**What needs to be done:** Using the data below, gather each line that includes the word "MKRVGVISDTHGLLRESAAAALHGCDMILHAGDIGHQGIVDTLASIAPVVAVRGNMDRGEWADRLPVFETVTVAGADIYMLHDLLALDLDPAGYFAVVIHGHTHAPSGTTRDGVLYFNPGSAGPRRSSLPVSVGLLTIDDASVKGTWVMLDA".

○ ○ ○ ○ ○ ○ ○

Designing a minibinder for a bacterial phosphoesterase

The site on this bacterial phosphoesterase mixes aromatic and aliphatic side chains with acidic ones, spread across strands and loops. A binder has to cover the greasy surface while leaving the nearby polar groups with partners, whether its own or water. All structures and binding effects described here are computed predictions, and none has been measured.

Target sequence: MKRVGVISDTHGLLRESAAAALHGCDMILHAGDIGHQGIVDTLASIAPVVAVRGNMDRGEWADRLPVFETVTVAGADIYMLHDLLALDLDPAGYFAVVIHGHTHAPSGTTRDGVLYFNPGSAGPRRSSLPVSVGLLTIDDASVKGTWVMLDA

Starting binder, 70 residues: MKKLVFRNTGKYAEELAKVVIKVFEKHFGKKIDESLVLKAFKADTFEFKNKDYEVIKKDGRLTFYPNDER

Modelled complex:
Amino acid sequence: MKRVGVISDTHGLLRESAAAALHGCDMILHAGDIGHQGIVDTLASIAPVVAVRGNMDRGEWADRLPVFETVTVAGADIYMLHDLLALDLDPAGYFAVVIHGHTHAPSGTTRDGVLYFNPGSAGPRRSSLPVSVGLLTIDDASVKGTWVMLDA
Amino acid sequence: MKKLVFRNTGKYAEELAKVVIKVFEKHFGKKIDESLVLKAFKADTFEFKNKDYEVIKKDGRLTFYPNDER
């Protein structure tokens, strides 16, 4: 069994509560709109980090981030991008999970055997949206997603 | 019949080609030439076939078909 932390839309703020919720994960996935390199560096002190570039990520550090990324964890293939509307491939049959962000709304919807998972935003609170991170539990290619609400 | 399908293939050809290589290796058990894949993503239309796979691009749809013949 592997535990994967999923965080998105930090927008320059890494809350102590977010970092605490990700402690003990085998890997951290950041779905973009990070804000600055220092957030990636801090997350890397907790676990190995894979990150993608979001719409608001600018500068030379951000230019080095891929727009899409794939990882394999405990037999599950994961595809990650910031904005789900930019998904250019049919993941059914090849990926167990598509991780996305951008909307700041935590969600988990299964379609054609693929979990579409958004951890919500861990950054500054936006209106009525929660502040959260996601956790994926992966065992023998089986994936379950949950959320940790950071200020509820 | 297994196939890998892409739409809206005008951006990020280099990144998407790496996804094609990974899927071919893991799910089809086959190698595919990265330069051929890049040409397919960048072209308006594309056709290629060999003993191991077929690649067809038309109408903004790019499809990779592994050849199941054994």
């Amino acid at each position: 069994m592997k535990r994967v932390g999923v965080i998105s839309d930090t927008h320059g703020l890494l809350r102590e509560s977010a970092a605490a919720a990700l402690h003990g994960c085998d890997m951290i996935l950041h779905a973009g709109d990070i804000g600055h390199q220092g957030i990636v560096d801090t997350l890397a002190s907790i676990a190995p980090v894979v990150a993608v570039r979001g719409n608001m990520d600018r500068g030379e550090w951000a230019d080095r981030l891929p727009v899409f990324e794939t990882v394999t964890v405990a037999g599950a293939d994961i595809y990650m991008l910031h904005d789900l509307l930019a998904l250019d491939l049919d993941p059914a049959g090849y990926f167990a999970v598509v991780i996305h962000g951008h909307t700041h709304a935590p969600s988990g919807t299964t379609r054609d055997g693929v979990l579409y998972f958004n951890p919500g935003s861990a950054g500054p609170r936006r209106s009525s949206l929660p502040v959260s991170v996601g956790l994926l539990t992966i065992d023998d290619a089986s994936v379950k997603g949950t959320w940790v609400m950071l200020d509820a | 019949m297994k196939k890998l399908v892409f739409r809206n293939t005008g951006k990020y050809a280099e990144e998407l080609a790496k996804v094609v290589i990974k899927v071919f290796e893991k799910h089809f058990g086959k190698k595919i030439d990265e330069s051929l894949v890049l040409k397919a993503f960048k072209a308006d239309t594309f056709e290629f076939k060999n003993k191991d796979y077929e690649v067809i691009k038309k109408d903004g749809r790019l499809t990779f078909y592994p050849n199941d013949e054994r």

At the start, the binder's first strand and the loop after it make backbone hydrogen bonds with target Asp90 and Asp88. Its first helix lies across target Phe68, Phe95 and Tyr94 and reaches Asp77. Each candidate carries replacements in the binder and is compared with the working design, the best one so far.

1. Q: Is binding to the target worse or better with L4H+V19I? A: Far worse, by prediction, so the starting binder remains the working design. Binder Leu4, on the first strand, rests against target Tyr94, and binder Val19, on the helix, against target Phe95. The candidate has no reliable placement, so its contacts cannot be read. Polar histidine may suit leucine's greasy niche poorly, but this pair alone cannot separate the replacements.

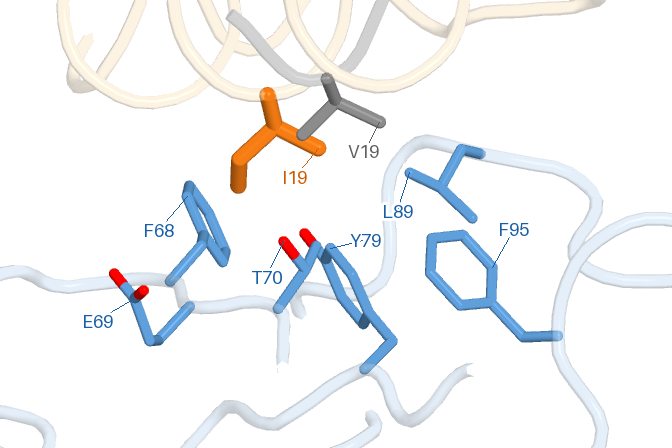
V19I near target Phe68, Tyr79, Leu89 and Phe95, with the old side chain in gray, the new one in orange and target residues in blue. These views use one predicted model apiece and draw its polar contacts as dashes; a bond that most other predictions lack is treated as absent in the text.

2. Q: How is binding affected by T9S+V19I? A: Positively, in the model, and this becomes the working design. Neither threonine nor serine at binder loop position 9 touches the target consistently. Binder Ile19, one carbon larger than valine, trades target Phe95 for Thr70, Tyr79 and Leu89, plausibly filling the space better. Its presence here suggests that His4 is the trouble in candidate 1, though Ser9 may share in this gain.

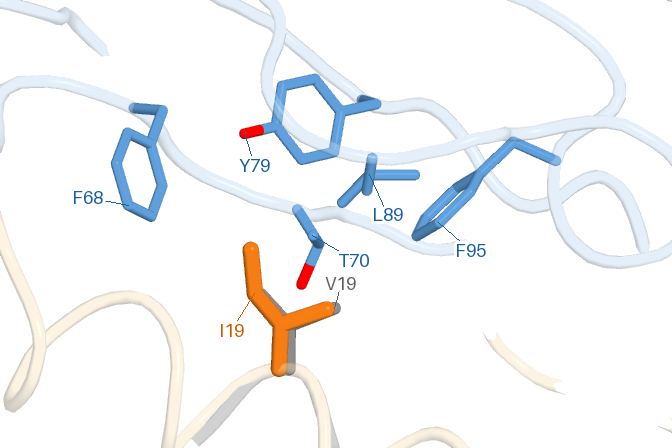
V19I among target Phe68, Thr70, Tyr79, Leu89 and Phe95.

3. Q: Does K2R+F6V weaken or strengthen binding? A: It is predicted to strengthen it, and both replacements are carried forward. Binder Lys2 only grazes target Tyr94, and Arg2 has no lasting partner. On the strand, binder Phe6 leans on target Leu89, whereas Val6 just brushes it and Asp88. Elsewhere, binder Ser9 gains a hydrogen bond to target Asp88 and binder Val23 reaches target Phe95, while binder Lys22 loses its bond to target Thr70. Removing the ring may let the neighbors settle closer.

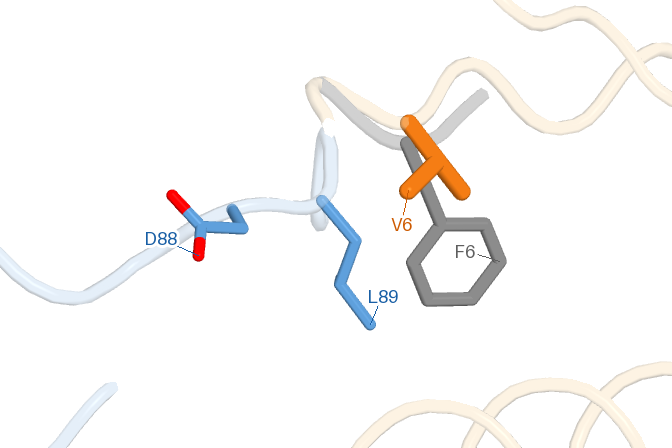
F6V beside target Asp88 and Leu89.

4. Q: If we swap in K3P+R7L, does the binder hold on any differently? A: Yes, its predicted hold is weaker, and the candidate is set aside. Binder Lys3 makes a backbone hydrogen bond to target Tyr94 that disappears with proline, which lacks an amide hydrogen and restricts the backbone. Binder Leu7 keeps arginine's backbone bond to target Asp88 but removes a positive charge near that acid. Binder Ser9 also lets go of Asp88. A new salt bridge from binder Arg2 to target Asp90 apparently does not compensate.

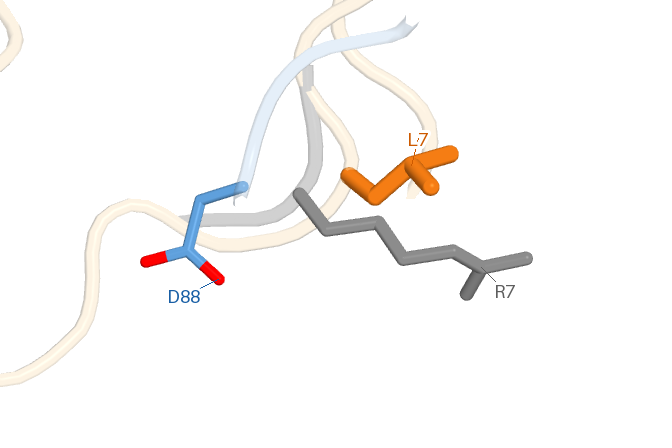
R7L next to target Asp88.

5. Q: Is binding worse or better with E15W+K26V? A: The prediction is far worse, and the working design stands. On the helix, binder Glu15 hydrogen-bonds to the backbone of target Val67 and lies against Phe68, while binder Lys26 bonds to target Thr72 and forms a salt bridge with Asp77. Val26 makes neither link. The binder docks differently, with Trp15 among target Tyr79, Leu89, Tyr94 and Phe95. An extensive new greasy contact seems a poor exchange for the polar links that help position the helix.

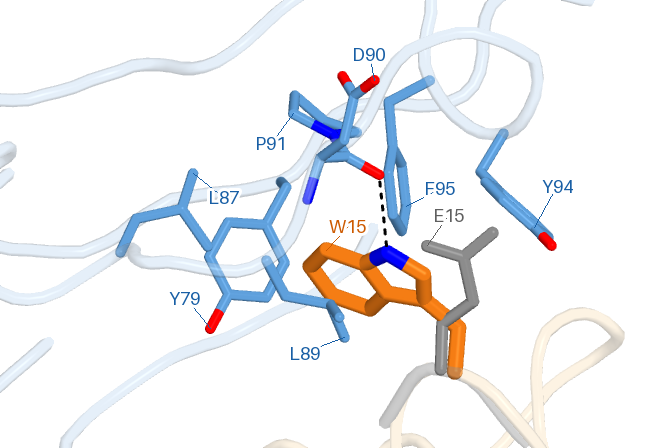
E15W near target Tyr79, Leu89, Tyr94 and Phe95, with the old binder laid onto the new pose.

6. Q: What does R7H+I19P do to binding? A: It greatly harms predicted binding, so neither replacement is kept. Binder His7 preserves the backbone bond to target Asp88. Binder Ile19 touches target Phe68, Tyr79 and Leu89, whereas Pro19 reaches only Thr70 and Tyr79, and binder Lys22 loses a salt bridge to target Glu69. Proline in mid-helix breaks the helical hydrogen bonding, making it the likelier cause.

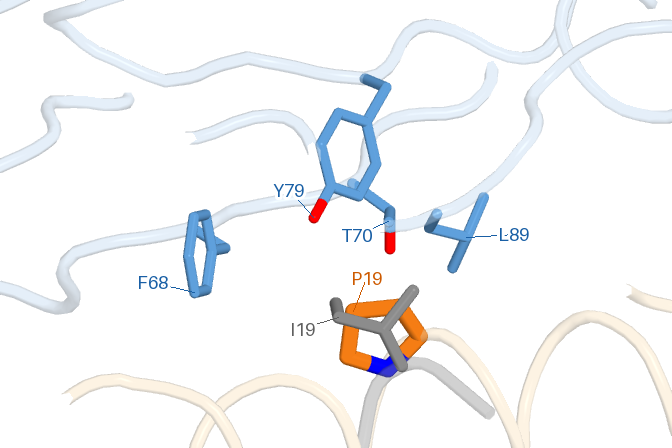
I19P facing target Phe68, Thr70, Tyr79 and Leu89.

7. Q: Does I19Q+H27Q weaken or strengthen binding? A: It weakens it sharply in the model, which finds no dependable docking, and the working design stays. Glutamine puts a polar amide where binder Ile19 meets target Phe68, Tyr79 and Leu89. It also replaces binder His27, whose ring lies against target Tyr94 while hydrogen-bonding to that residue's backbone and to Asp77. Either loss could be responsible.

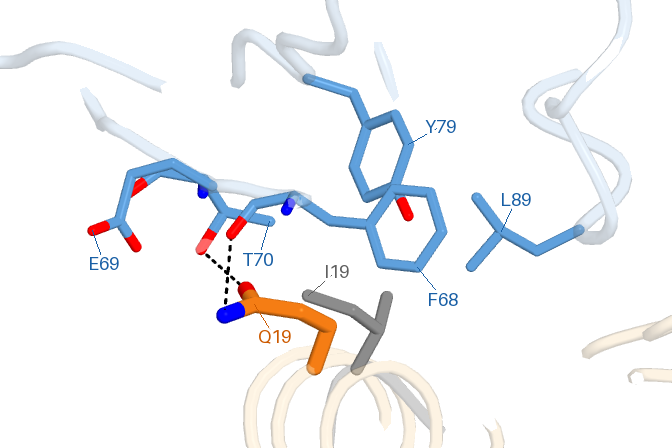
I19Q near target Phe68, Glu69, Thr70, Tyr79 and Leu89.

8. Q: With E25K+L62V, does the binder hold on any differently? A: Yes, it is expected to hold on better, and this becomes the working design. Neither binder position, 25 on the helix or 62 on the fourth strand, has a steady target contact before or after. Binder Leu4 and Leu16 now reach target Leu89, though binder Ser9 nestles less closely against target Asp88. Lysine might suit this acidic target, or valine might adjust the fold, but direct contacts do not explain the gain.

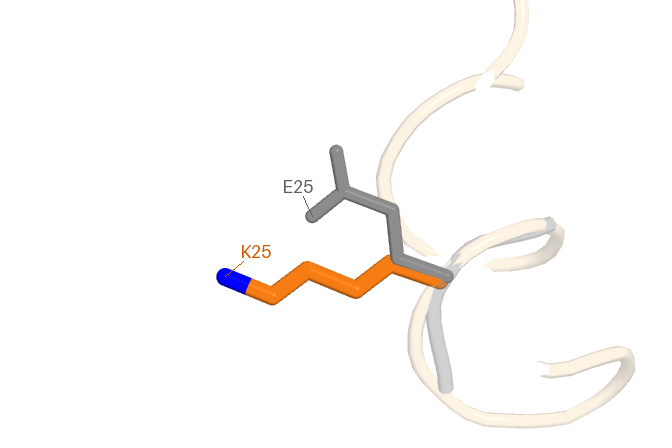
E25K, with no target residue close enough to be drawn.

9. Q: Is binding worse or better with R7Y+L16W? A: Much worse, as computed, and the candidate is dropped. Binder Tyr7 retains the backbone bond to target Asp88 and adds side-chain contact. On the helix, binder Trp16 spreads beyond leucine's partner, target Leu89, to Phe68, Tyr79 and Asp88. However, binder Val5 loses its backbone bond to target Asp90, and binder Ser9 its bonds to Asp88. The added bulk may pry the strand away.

○ ○ ○ ○ ○ ○ ○

**Problem solution:**
Target sequence: MKRVGVISDTHGLLRESAAAALHGCDMILHAGDIGHQGIVDTLASIAPVVAVRGNMDRGEWADRLPVFETVTVAGADIYMLHDLLALDLDPAGYFAVVIHGHTHAPSGTTRDGVLYFNPGSAGPRRSSLPVSVGLLTIDDASVKGTWVMLDA
Amino acid sequence: MKRVGVISDTHGLLRESAAAALHGCDMILHAGDIGHQGIVDTLASIAPVVAVRGNMDRGEWADRLPVFETVTVAGADIYMLHDLLALDLDPAGYFAVVIHGHTHAPSGTTRDGVLYFNPGSAGPRRSSLPVSVGLLTIDDASVKGTWVMLDA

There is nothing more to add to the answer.